Siamo una band di quattro persone. Quattro amici, prima ancora che musicisti. Ma, soprattutto, quattro fratelli. Abbiamo avuto la fortuna di condividere la vita con un fratello vero, e ci siamo resi conto che spesso diamo per scontato l’amore che ci lega. A volte non troviamo le parole per dirlo, per far capire quanto siano stati importanti per noi.
Pensiamo che il loro affetto sia un dato di fatto — e forse lo è — ma ogni tanto è giusto rompere il silenzio e dirlo ad alta voce. Fratello dove sei nasce proprio da lì: dal bisogno di ringraziare, anche senza troppi giri di parole.
La vicinanza, nel disco, è presentata come forma di resistenza. In che modo questa idea si collega alla vostra visione del presente?
Come dicevamo prima, il mondo ha un bisogno disperato di umanità.

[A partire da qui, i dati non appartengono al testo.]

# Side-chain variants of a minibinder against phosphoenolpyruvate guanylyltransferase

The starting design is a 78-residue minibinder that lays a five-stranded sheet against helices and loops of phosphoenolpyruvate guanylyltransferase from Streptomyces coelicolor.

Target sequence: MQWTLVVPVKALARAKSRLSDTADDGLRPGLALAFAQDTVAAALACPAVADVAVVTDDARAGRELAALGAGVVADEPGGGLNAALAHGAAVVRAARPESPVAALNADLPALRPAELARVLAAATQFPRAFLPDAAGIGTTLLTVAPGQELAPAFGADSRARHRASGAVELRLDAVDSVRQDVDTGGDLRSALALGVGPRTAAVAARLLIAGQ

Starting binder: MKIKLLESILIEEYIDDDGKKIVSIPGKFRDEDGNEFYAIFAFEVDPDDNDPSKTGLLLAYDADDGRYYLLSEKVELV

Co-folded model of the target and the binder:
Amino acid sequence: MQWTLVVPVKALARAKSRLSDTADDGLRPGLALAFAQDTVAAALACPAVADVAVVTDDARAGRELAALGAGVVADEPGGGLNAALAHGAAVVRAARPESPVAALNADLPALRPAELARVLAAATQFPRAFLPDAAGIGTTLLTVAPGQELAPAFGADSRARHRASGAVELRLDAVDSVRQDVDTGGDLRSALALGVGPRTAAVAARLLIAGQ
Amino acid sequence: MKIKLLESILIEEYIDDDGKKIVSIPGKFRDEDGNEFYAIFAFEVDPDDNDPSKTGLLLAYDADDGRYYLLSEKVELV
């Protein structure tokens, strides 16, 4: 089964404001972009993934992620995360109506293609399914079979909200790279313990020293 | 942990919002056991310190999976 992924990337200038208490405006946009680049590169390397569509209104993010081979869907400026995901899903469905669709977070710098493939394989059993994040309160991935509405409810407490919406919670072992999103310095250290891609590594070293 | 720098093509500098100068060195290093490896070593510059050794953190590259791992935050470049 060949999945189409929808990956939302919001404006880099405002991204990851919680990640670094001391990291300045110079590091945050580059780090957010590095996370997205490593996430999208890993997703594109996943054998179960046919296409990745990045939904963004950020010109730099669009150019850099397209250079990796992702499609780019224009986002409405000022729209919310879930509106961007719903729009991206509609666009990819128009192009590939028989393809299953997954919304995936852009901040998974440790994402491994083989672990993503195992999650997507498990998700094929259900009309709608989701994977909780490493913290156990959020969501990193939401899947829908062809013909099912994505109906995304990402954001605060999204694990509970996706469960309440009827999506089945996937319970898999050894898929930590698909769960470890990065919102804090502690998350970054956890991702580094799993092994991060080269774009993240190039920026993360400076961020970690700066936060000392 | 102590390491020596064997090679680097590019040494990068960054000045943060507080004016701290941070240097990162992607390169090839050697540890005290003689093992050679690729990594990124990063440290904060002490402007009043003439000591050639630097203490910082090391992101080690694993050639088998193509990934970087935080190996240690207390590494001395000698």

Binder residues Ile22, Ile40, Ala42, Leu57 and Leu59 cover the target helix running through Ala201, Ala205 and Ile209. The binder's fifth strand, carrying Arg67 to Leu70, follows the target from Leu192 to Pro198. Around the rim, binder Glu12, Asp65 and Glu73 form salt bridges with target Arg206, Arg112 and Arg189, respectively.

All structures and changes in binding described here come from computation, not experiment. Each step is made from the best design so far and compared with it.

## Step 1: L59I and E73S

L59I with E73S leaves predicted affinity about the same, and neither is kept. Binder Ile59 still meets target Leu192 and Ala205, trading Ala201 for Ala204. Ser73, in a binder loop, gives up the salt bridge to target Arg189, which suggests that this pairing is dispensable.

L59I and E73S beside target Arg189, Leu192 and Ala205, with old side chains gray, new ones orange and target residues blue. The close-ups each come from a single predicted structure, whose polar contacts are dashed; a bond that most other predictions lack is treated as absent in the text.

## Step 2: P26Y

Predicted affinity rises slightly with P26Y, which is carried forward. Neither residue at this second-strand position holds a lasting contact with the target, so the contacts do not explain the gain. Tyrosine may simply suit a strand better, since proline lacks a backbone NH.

Il presente è un periodo buio, in cui sembra mancare proprio ciò che dovrebbe unirci: accettazione, integrazione, ascolto, curiosità, condivisione.
Viviamo invece un’epoca segnata da rifiuto, odio, egoismo e paura della diversità. Con “Stammi vicino” volevamo reagire a tutto questo. Se dovesse diventare un piccolo inno alla resistenza emotiva, alla voglia di restare umani nonostante tutto, allora ben venga. È il nostro modo per dire che non bisogna mai smettere di lottare. Mai.

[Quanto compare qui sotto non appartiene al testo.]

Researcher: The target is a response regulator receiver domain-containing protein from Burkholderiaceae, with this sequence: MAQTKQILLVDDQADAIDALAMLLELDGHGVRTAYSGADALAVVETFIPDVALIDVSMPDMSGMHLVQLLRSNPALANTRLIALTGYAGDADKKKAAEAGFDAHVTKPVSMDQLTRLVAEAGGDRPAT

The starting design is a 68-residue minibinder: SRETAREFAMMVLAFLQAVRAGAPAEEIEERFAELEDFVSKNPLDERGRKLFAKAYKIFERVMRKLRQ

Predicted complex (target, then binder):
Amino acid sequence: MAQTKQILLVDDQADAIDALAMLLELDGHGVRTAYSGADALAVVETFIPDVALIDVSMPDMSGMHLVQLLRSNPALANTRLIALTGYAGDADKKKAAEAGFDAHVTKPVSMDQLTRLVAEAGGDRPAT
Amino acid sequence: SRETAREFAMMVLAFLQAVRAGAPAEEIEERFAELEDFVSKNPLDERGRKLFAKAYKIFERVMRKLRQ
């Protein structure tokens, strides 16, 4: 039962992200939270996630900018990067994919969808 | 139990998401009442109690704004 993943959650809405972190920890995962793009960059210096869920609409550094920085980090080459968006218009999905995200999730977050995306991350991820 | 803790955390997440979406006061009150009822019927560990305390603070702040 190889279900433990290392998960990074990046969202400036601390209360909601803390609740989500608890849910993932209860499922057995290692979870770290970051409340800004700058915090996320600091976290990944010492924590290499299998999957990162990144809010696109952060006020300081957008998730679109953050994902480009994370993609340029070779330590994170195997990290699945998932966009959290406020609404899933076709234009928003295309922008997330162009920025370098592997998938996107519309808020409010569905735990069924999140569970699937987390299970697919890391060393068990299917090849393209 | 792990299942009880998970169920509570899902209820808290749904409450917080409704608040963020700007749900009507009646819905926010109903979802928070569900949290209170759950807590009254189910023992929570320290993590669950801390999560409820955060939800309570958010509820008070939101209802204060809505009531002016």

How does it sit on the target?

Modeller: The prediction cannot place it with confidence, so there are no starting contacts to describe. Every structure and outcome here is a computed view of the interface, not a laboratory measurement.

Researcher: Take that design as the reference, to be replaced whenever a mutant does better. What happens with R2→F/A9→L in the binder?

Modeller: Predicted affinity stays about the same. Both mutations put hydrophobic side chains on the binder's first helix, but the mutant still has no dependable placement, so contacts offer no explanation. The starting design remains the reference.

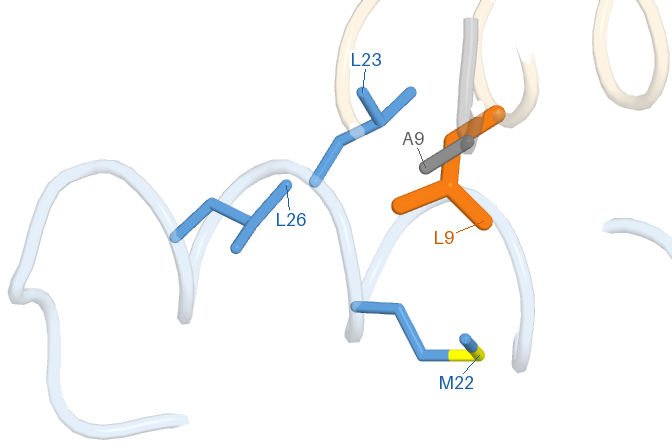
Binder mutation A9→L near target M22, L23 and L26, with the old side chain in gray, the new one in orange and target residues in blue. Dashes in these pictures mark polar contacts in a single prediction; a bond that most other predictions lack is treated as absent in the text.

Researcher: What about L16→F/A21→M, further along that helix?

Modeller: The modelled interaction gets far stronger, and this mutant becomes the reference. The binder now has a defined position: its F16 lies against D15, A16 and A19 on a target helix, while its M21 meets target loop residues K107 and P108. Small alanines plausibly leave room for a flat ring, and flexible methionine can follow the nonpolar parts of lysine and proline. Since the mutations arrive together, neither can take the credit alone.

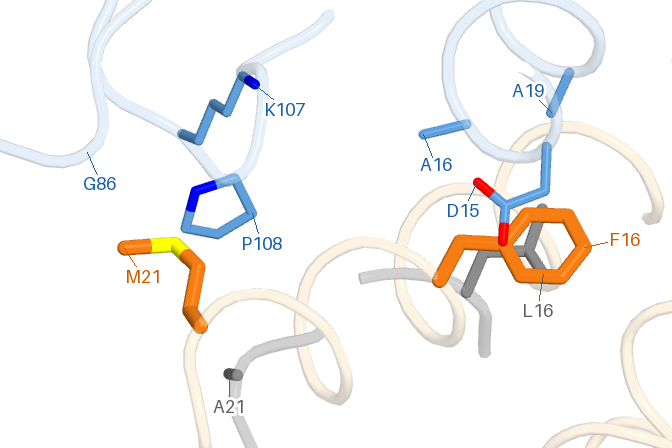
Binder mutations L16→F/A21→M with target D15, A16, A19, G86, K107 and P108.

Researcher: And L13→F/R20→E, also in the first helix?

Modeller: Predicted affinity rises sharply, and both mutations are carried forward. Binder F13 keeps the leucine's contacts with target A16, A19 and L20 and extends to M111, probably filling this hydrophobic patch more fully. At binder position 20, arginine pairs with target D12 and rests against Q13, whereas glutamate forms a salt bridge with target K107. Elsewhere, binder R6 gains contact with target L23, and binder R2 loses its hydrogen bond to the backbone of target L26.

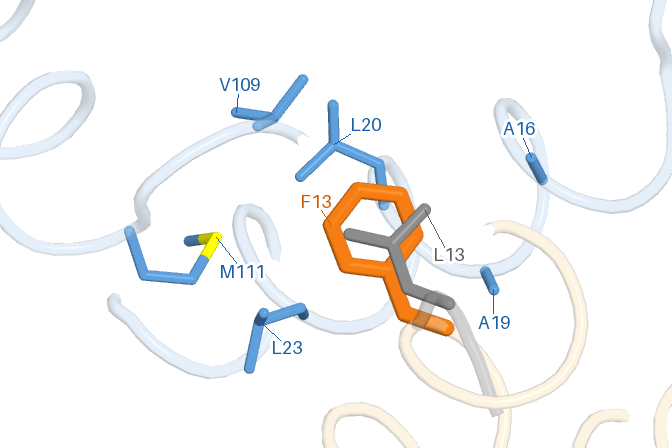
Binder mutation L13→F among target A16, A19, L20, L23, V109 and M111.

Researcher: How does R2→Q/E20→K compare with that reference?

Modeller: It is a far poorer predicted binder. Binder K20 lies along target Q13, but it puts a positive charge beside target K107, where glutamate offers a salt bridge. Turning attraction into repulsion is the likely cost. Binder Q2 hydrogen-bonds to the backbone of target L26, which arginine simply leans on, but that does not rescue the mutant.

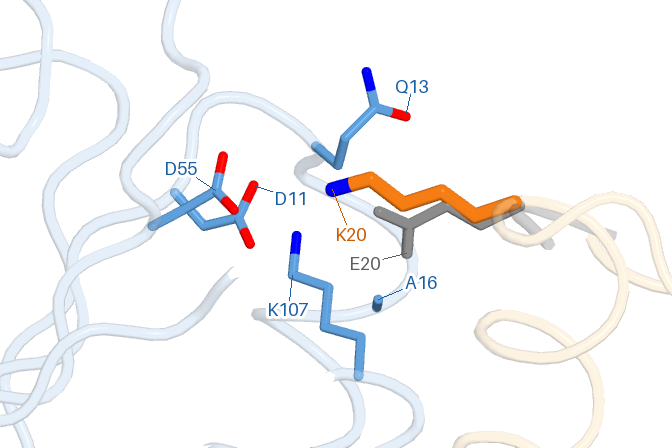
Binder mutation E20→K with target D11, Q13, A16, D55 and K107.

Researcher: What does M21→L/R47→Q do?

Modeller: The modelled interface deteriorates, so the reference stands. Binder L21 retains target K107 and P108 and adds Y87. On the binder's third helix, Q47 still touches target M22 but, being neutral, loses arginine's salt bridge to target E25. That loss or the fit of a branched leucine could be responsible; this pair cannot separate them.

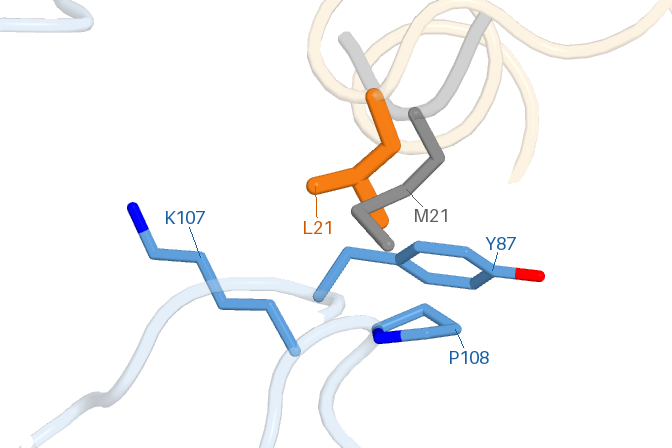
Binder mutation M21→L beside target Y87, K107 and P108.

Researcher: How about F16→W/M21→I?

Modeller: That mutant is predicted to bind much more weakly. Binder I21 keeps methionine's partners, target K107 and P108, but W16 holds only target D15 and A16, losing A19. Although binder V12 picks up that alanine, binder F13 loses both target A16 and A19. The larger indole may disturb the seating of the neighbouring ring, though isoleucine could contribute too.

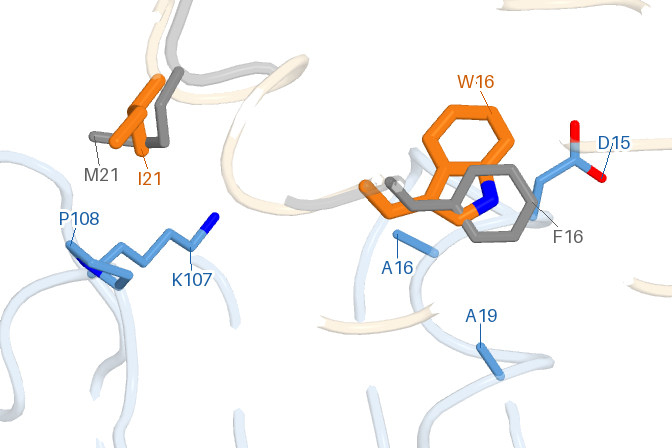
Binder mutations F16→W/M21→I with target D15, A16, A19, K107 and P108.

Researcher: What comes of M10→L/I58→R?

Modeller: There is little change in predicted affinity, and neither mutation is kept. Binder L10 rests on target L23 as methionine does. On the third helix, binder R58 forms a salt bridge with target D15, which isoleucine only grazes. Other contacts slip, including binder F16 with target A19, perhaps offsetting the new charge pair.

Vi riconoscete in una tradizione di artisti che hanno usato la musica come strumento di denuncia e di condivisione emotiva?
Riconoscerci, rispecchiarci o fare paragoni con altri artisti ci mette sempre un po’ in difficoltà. Ascoltiamo sempre tantissima musica, sia internazionale che italiana. Sicuramente in questo lavoro è emersa con più forza la nostra parte più cantautorale, che in fondo è sempre stata lì, anche nei dischi precedenti.

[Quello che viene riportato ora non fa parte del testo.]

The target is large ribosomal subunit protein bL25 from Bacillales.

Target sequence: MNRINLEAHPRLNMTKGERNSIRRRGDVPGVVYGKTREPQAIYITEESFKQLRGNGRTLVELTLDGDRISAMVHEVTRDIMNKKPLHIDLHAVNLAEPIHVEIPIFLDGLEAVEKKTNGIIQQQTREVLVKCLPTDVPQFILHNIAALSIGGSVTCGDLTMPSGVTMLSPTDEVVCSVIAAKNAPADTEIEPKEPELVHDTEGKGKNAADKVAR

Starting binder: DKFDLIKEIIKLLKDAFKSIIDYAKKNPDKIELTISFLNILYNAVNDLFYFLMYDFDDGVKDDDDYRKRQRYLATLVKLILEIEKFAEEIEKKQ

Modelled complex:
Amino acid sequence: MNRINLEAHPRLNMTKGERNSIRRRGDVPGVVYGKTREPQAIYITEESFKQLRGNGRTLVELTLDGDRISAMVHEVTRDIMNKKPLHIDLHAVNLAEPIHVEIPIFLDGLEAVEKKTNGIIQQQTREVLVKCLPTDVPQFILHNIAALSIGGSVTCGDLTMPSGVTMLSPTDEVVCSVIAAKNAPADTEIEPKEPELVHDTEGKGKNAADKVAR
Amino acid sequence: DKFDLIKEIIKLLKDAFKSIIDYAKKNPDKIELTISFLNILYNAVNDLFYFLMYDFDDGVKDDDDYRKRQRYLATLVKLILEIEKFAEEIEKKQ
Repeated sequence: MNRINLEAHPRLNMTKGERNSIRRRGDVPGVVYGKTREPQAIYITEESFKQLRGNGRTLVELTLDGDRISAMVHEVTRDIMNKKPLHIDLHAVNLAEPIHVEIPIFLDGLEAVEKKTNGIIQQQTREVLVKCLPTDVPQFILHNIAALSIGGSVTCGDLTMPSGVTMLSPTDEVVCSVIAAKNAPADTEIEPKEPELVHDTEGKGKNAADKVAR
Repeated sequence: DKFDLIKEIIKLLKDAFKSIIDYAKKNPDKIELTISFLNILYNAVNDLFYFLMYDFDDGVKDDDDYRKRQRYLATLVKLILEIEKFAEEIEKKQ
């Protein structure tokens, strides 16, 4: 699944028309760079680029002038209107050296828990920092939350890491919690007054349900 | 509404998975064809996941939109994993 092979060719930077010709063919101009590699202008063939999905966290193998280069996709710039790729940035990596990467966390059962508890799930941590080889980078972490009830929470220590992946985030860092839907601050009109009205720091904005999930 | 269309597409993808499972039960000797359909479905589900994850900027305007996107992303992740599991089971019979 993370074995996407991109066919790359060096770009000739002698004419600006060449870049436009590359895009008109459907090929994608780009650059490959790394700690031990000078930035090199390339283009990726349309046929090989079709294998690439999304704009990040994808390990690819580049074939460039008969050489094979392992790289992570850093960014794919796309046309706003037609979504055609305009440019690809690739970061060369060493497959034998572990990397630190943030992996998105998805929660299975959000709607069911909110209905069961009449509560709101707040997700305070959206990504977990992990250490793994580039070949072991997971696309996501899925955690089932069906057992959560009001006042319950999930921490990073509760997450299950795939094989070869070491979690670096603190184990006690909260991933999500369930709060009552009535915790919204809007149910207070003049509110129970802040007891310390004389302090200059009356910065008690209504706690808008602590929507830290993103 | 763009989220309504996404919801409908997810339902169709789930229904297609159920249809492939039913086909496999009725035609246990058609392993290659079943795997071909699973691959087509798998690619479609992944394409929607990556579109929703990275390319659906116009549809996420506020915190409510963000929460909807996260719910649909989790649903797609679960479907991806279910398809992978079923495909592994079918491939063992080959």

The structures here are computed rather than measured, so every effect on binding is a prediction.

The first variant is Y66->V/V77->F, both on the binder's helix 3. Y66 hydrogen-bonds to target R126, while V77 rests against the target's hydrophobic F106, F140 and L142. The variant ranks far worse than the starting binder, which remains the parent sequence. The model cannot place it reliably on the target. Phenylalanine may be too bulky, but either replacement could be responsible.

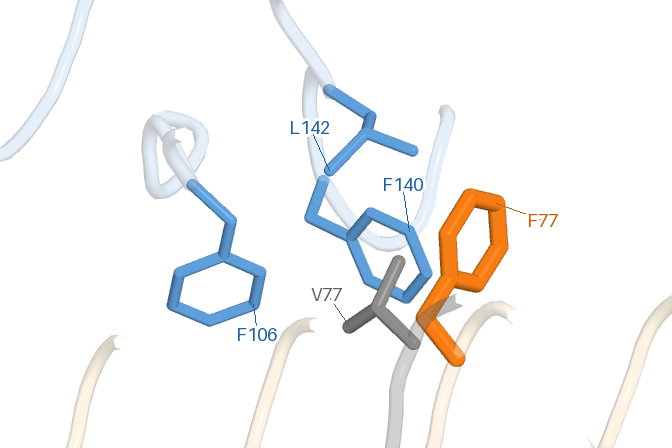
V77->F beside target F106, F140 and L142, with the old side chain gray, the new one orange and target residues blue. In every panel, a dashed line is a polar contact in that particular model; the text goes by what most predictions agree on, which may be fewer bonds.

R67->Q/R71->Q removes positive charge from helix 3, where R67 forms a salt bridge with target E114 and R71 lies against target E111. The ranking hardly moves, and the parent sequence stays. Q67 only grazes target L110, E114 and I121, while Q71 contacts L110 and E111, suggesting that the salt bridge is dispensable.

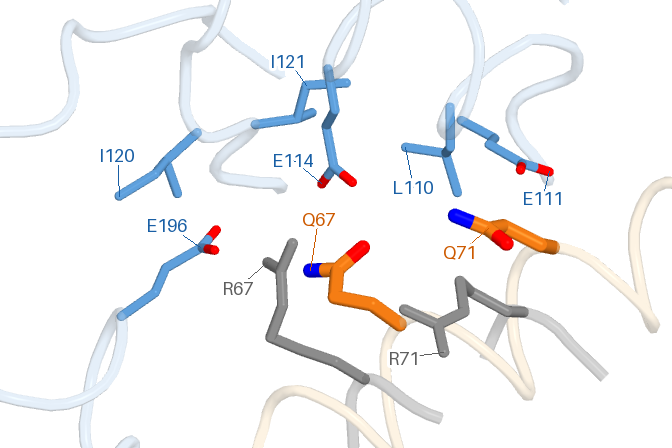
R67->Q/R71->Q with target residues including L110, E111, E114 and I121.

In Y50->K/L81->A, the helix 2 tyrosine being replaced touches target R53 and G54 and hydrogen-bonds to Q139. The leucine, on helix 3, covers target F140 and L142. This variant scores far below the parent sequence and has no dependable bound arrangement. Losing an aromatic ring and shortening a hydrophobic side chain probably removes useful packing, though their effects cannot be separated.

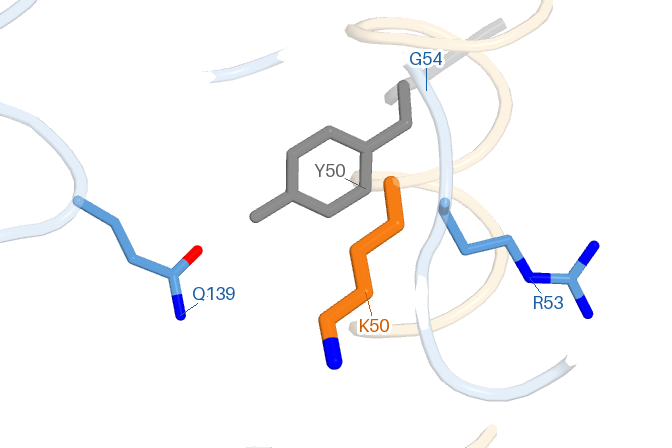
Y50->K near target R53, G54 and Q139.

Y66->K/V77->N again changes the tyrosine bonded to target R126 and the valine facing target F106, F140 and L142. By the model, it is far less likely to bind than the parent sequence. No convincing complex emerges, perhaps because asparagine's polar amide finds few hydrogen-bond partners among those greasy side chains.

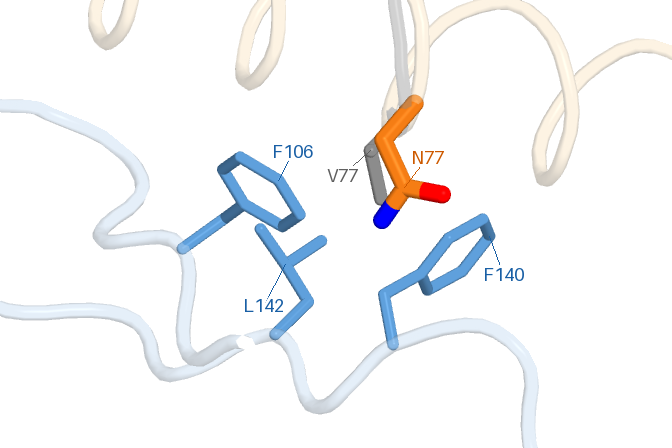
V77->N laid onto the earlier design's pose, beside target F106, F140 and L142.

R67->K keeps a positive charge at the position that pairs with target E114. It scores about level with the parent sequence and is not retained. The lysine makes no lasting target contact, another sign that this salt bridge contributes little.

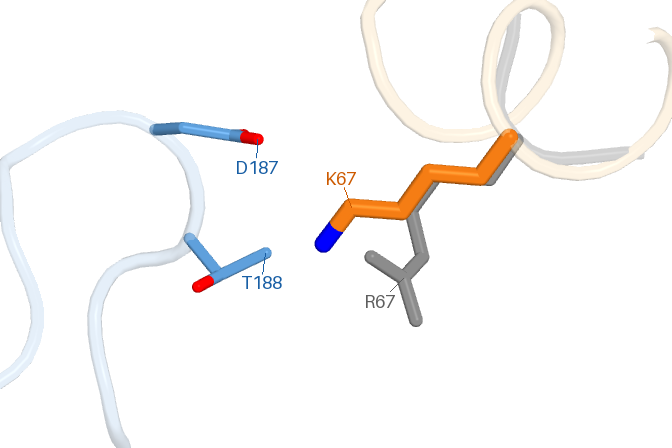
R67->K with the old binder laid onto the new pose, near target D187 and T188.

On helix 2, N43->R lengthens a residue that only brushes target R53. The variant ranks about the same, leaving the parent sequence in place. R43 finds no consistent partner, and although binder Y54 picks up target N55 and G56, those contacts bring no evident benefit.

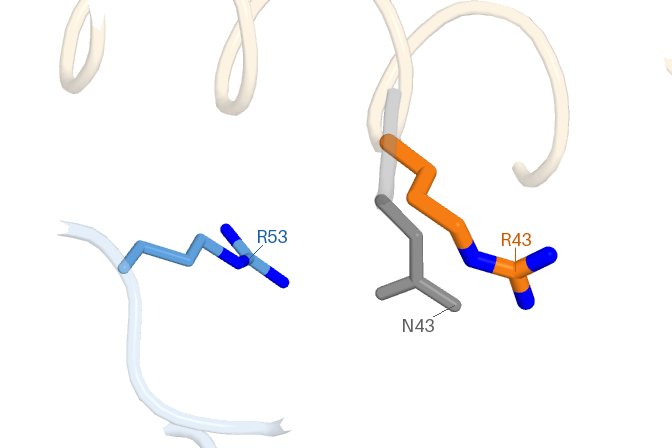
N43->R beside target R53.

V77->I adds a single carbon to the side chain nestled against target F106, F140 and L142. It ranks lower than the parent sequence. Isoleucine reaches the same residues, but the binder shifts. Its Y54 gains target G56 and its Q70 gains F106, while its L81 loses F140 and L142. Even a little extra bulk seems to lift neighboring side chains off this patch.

Se dovessimo citare un nome che ha accompagnato la nostra routine musicale e che ha ispirato le nostre menti, probabilmente sarebbe Niccolò Fabi. Ammiriamo la sua capacità di raccontare sentimenti profondi con parole semplici. Nei suoi testi ci ritroviamo, ci riconosciamo. Ci ha spesso consolati, quasi fosse un terapeuta silenzioso. Gli vogliamo molto bene, davvero.
E se riuscissimo ad arrivare alle persone anche solo la metà di quanto lui arriva a noi… sarebbe già una vittoria enorme.